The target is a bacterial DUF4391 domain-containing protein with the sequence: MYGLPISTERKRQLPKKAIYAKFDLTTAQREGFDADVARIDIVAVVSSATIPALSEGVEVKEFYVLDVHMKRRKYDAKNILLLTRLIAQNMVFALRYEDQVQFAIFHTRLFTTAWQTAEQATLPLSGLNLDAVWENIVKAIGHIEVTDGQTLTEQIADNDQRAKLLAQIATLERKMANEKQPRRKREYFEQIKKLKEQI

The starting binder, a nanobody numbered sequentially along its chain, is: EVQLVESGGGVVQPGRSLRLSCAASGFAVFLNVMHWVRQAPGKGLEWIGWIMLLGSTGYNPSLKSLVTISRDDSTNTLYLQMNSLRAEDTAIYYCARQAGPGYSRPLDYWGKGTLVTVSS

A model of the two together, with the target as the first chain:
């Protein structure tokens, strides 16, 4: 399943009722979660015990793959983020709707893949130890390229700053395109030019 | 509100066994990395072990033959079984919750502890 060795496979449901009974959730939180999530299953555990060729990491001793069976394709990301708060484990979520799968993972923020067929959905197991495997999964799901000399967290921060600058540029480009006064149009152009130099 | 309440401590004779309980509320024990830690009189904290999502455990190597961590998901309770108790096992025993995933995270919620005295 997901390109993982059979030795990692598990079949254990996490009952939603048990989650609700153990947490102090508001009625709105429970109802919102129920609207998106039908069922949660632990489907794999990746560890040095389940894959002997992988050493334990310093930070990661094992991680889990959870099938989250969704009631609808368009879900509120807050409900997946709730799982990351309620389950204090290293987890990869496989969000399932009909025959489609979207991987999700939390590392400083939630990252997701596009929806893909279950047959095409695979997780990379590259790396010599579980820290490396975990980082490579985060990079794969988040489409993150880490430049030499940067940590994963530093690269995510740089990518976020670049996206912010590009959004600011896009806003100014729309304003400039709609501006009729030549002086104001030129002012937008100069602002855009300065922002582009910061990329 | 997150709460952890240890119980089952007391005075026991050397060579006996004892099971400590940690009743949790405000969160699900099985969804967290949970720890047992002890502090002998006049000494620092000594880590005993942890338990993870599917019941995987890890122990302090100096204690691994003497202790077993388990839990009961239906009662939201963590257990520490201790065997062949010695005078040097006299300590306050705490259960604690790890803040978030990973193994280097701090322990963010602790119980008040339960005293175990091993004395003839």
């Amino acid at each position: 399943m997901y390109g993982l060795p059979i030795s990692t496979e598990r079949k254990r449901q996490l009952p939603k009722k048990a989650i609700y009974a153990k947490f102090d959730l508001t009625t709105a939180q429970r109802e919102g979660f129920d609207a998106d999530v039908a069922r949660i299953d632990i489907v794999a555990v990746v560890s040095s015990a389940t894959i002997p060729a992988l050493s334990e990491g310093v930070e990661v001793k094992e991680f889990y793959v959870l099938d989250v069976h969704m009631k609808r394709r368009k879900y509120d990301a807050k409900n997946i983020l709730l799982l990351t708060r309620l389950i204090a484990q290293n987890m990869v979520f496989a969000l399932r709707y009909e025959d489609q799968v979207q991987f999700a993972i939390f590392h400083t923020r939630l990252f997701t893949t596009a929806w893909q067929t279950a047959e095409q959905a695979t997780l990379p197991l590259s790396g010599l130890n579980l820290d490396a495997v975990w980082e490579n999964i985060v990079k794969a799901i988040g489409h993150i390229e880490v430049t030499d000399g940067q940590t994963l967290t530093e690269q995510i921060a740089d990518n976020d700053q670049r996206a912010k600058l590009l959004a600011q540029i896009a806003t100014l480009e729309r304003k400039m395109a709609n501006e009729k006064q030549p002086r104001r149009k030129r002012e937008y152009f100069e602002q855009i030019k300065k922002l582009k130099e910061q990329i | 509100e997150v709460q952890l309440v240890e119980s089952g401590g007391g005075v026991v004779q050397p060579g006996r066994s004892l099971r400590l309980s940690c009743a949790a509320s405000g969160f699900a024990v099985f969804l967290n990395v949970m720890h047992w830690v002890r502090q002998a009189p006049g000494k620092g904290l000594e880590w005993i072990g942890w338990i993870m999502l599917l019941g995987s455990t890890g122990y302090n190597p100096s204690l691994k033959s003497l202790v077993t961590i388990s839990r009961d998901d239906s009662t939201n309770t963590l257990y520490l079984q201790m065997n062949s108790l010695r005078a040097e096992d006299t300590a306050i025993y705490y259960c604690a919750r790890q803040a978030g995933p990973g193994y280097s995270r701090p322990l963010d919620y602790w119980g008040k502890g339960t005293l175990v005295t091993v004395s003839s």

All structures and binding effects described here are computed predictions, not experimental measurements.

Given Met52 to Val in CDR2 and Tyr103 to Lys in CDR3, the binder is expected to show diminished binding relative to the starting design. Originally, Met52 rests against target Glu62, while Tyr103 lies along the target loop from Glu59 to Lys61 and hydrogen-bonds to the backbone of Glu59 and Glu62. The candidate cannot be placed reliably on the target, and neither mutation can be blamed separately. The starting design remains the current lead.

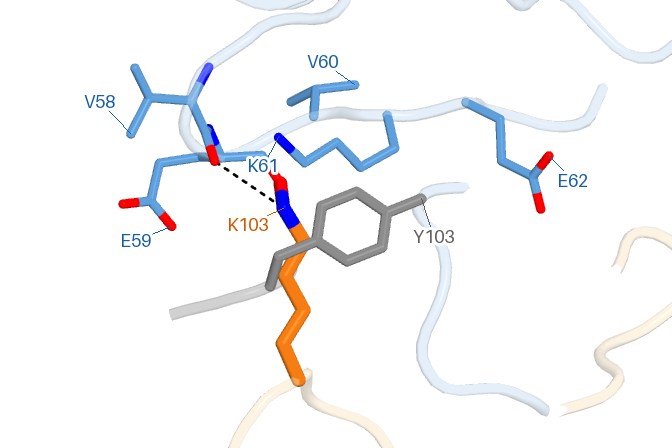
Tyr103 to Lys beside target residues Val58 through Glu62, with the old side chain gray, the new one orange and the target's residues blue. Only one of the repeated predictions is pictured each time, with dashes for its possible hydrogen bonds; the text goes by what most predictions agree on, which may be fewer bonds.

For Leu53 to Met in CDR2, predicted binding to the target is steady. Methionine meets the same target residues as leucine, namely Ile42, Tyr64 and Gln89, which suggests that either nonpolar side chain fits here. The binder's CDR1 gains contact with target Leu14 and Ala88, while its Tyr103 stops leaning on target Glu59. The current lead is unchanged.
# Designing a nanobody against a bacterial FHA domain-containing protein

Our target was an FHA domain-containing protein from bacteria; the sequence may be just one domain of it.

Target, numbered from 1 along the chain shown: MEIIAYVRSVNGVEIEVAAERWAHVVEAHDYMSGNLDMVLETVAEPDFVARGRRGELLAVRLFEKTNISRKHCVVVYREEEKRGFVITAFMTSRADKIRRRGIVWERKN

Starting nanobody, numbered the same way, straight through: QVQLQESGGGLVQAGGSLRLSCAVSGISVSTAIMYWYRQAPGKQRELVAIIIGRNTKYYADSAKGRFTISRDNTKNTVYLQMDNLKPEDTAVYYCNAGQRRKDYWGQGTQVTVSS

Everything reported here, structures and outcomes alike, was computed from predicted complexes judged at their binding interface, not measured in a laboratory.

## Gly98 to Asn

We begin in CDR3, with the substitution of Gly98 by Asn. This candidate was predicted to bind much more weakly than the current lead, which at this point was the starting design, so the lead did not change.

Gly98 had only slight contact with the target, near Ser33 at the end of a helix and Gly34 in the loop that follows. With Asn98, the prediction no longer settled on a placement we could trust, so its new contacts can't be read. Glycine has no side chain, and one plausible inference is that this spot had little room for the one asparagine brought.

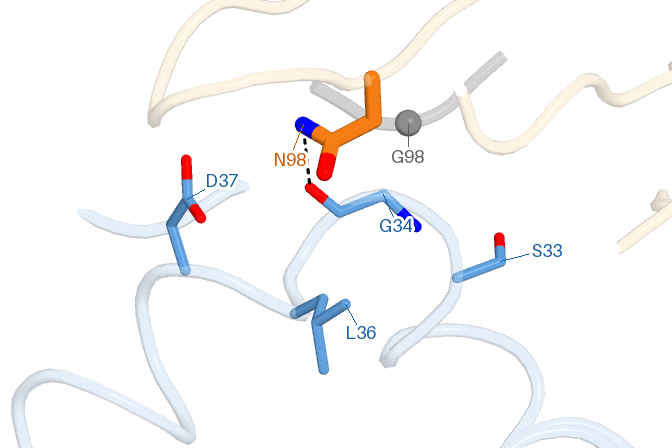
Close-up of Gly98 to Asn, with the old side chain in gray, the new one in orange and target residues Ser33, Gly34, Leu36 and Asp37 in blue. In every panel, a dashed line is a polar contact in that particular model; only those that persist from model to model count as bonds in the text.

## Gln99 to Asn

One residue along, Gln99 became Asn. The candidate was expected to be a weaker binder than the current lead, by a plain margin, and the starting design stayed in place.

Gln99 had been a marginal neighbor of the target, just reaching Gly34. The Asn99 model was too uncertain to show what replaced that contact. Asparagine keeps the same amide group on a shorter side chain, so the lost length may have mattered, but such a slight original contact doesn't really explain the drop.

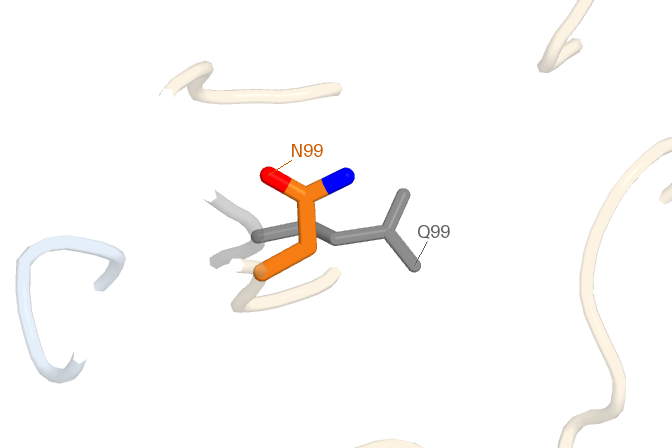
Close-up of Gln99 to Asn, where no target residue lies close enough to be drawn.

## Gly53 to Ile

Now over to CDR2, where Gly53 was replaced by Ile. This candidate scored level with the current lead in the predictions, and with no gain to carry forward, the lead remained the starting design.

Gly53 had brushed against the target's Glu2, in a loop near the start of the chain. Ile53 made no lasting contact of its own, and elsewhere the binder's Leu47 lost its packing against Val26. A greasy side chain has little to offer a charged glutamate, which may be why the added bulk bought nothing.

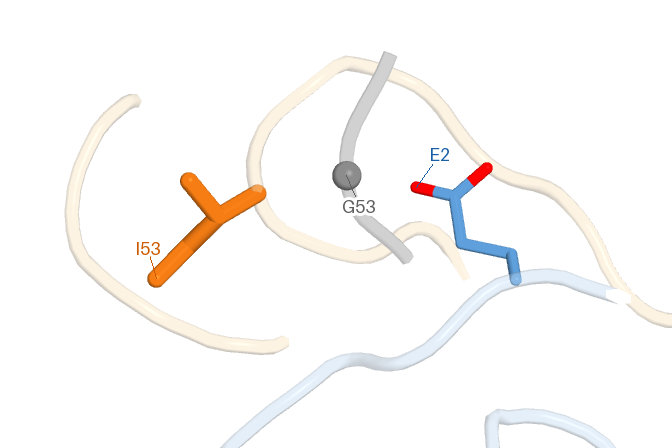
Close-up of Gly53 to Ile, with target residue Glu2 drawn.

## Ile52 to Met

****

- _Problem statement_: For this exercise, copy the lines from the one that contains "Close-up of Gly53" through the last line of the records, exactly and only those.

- _Reply_:
Close-up of Gly53 to Ile, with target residue Glu2 drawn.

## Ile52 to Met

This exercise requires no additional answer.